You dropped the ball, just like with the homeless situation and punishing “them,” the poor and wretched sub human kind, the vagabonds.

Boulder City Council, City Manager and City Attorney: Will Boulder ever really be progressive, or just politically correct and then not really act on the principles they supposedly stand for?

When it doesn’t cost them, the citizens and politicians of Boulder will do as little as possible, even make “back room deals,” trading realty and less desirable plots between the Boulder Housing Partners and The City of Boulder, making a killing off the poor and disenfranchised.

Wonder why most of the board of the Housing Partners are rich, fat cat realtors or connected to them?

“The answer, my friend, is blowing in the wind.”

I can smell the shit all the way from Boulder to Providence, which is ethnically and ethically more diverse, though even more corrupt than your beloved City Of Boulder, lily white and don’t know what reality is, so they create their own, which doesn’t include the poor, disenfranchised and/or homeless.
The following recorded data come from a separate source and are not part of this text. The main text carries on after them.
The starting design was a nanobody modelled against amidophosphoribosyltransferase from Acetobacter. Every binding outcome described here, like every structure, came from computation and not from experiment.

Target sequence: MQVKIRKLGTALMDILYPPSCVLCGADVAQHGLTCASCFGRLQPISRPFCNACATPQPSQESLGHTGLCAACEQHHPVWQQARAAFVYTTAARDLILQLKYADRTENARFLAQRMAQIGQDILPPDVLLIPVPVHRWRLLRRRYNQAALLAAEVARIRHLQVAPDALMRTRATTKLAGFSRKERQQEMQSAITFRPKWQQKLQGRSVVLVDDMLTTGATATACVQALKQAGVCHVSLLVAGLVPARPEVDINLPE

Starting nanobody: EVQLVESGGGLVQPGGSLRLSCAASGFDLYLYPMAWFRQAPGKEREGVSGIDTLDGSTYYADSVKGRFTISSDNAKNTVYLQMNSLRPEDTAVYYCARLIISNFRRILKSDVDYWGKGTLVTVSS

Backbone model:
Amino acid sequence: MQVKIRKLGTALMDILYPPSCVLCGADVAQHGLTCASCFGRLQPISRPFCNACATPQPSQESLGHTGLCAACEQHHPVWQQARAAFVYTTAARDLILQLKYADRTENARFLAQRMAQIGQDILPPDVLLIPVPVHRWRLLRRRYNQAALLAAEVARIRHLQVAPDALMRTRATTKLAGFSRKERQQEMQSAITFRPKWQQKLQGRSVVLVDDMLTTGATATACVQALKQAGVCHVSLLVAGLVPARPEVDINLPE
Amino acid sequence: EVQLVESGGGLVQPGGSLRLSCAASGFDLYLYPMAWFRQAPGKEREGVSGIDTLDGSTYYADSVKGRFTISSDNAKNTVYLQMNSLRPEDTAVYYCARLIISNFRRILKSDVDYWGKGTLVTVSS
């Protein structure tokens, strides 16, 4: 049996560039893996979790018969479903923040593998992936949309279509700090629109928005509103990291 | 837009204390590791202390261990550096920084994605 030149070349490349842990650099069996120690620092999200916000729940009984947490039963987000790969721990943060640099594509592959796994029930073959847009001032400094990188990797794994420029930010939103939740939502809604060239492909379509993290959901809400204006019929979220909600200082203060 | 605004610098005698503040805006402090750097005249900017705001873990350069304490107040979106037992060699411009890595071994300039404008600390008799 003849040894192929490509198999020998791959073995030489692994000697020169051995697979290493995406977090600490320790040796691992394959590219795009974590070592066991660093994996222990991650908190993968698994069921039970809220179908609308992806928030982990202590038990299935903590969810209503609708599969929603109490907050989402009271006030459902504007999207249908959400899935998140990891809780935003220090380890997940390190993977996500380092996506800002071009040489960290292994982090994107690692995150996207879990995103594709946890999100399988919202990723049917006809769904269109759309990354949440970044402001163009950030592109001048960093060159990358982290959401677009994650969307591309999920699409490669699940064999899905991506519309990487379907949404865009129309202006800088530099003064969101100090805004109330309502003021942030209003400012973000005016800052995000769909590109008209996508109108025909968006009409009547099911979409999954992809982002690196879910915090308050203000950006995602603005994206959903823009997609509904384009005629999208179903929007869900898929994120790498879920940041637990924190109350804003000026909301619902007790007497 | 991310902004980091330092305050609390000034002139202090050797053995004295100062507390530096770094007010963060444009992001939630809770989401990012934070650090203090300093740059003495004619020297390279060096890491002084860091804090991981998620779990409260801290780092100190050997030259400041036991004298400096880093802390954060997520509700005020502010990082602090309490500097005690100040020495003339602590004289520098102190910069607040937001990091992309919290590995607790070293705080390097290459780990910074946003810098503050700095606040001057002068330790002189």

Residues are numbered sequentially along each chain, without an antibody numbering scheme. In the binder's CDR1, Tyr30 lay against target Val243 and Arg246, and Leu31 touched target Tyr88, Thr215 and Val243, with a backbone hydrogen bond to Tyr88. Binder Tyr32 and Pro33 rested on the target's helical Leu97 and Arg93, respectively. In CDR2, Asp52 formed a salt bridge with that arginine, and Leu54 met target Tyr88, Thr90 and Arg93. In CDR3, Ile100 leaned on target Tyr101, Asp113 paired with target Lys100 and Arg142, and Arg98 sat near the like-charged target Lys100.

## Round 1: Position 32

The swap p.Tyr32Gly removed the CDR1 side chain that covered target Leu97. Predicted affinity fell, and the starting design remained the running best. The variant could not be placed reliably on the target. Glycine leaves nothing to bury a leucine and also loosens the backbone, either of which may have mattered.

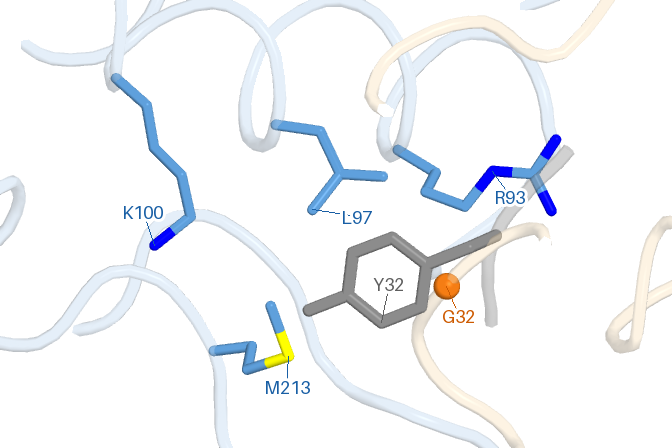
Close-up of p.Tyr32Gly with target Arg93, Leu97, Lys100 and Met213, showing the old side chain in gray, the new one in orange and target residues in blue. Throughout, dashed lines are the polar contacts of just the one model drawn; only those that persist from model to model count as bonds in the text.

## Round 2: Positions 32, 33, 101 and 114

They will provide you a bed in the Boulder County jail, though, if you resist in any way.

Keep moving!!!

Anyone for a high-priced salad at Whole Foods, followed by a couple hours at Vic’s, on the computer, living in a virtual world, in the city of the rich and infamous, living in the Disneyland they call Boulder, Colorado?

Sure miss that town!!!

I could go for another “Boxer Rebellion,” see who must have to stand naked, even the Boulder City Council and City Government.
Seth Brigham/Providence nee Boulder

Convention time is an opportunity for seniors
The Democratic and Republican conventions are upon us and regardless of political party the next president must listen to the needs of older Americans. Seniors today are in true peril because of the severe dilution of our so-called “federally guaranteed” ERISA law protections.

The 1974 Employee Retirement Income Security Act (ERISA) was signed into law under President Gerald Ford to protect vulnerable older Americans and establish minimum standards and protections for pensioners. Now 42 years later, too many of our former employers, aided by the insurance industry and Wall Street, are subverting ERISA by dumping their retirees’ earned pensions, into unprotected group annuity contracts.

Unlike pensions, annuities are not protected against lawsuits and creditor and bankruptcy claims, nor by the Pension Benefit Guaranty Corporation, and are barely sheltered by 50 different insurance industry run state guaranty associations.

The next President and Congress have a moral obligation to uphold the intent of ERISA and protect the earned rights of older Americans against corporate tricks that devastate the foundation of our retirement security.

The non-profit ProtectSeniors.Org of which I am a part, is leading the fight for retirees’ but can only be successful with a chorus of many loud voices behind them. I urge my fellow retirees to join me and ProtectSeniors.Org in making our issues heard.

We must use our votes this election year to support only those who support the financial security of retirees.